The BEA’s first-quarter GDP estimate, it’s third to date, was revised downward from -1.4% and -1.5% in the two prior estimates. The grim data led Mortgage Capital Trading (MCT), a San Diego-based capital market software and services firm, to broach the “R“ word in its daily market-overview report.
“Concern over a slowing economy and aggressive interest rate hikes from the Fed are beginning to dominate market sentiment,” the MCT report states. “This morning’s GDP release [on June 29] came with a downward revision for the last reading, further supporting views that a recession is either in progress or coming soon.”
What does all this mean for the housing market in the months ahead? The Moody’s report attempts to frame some of the expectations.

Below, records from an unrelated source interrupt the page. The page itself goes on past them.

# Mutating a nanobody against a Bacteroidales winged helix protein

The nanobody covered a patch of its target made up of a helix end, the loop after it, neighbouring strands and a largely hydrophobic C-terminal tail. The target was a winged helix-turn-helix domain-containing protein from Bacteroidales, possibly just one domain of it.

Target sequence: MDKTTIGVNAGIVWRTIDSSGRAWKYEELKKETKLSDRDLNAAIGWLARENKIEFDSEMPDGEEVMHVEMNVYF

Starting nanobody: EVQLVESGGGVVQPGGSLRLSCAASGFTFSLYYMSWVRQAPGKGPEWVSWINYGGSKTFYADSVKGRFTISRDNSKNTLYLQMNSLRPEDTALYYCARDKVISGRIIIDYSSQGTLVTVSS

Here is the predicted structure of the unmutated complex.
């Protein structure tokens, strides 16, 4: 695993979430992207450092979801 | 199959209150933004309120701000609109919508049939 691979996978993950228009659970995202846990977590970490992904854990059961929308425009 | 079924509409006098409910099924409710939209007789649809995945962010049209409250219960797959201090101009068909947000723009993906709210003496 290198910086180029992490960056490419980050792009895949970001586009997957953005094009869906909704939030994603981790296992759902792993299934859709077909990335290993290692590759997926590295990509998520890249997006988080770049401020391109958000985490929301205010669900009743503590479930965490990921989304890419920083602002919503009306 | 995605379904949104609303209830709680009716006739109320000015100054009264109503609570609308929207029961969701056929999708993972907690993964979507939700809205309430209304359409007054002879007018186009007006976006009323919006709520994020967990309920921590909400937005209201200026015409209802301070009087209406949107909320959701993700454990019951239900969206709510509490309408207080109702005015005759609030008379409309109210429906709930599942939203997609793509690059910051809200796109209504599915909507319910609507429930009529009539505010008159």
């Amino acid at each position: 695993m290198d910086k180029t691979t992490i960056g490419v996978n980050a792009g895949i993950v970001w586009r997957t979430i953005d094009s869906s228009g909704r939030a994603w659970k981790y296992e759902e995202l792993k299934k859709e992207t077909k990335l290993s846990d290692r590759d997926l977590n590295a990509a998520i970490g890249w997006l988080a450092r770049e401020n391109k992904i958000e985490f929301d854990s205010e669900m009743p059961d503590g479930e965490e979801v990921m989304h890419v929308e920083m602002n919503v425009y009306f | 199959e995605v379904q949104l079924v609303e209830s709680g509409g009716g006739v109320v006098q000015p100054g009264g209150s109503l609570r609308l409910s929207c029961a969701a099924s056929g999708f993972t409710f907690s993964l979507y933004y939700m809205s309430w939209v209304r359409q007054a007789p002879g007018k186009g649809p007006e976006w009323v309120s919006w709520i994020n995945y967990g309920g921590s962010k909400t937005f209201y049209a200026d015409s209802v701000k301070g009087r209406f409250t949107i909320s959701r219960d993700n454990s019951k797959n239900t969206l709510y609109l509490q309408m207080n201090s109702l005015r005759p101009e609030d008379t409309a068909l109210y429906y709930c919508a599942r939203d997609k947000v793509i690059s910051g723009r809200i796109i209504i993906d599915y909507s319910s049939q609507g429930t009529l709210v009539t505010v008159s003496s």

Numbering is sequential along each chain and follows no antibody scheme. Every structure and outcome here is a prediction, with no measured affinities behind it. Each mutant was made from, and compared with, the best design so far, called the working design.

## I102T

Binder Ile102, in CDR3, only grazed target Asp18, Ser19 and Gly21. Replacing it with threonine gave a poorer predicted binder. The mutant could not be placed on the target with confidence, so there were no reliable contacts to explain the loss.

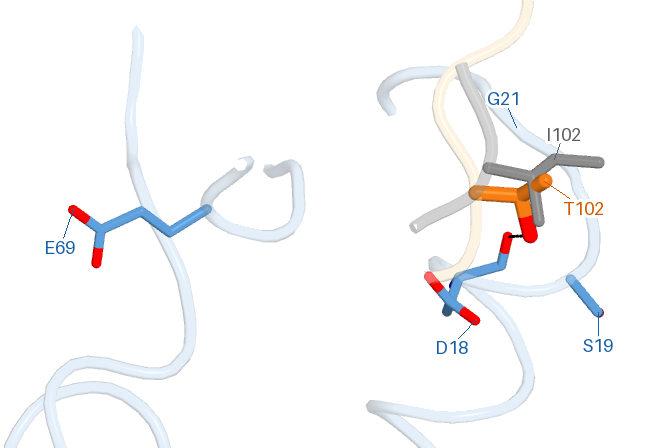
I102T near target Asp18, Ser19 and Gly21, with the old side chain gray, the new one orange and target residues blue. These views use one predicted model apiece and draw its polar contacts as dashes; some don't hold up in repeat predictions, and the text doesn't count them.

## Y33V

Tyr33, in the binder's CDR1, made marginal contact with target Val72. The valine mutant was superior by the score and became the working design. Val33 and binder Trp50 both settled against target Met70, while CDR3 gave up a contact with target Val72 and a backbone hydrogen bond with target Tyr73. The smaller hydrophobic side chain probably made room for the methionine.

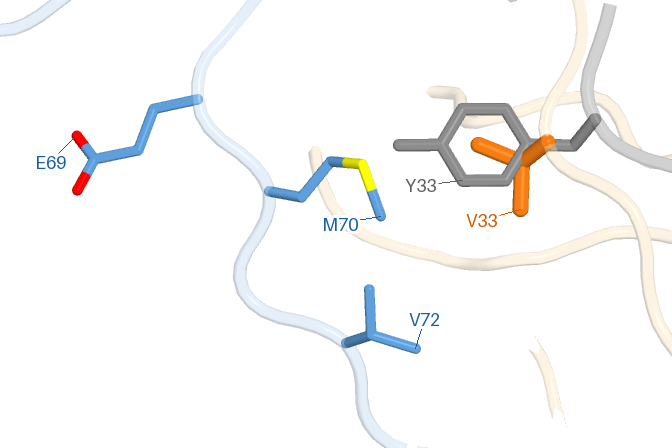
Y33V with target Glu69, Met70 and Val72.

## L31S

“We expect some increases in existing-house prices over the next 18 months, though for appreciation to be well below the general rate of inflation,” the Moody’s report states. “After that, we expect home appreciation to settle in at levels somewhat lower than the rate of overall U.S. inflation.”
The report even indicates that there “is risk that existing home prices will have a minor correction over the next two years, similar to housing markets in many other developed counties facing risks after recent booms.”
The “moderation” in the U.S. housing market is ongoing and the full effects of recent rate increases have yet to be fully realized, the Moody’s report adds, especially with respect to housing prices.
Moody’s predicts that housing demand will “dampen significantly” in the months ahead due to the doubling of rates for 30-year fixed mortgages since the start of the year, which is fueling a huge jump in monthly mortgage costs. Freddie Mac’s most recent Primary Mortgage Market Survey shows the average 30-year fixed rate mortgage at 5.81% as of June 23.
“The monthly costs of new mortgages on existing homes sold at median transaction prices [are] more than 60% higher than a year ago,” the Moody’s report states. “Although higher mortgage rates do not always drive home prices lower, they typically affect sales activity and drive down the rate of price appreciation.
“We also expect higher rates to restrict for-sale supply because current homeowners will be reluctant to lose low-rate fixed borrowing costs.”
So, in effect, moderating or even declining home prices could be neutralized by rising borrowing costs, leading the housing market toward stagnation — the doldrums — in the worst-case scenario.
There is some good news mixed in with all this bad and ugly, however. Moody’s points out that some “fundamental housing strengths” will likely help to mitigate the degree of any market correction, at least over the next 12 to 18 months.
Those strengths include “favorable demographic trends, solid underwriting of outstanding mortgages and lingering housing supply constraints from a period of underbuilding,” according to the Moody’s report. Also on the bright side, according to Moody’s, is that a moderate decline in housing prices could be good for the market longer-term. That’s assuming the Federal Reserve wins the fight to tame inflation, now running at 8.6%, without causing a major spike in unemployment, which was at 3.6% in May for the third month in a row, according to the Bureau of Labor Statistics.
In short, the housing market has reached a fork in the road, based on the Moody’s analysis — with one path leading to the doldrums, or even decline, and the other toward resurgence and a new normal.
“If U.S. home prices were to decline modestly, it would increase affordability for potential homebuyers and improve demand, including for individuals who were priced out of the market in the recent months because of rapidly rising interest rates,” Moody’s reasons in its report. “However, sustained large increases in mortgage rates or a material weakening in the labor market could lead to sharper declines in housing activity and prices.”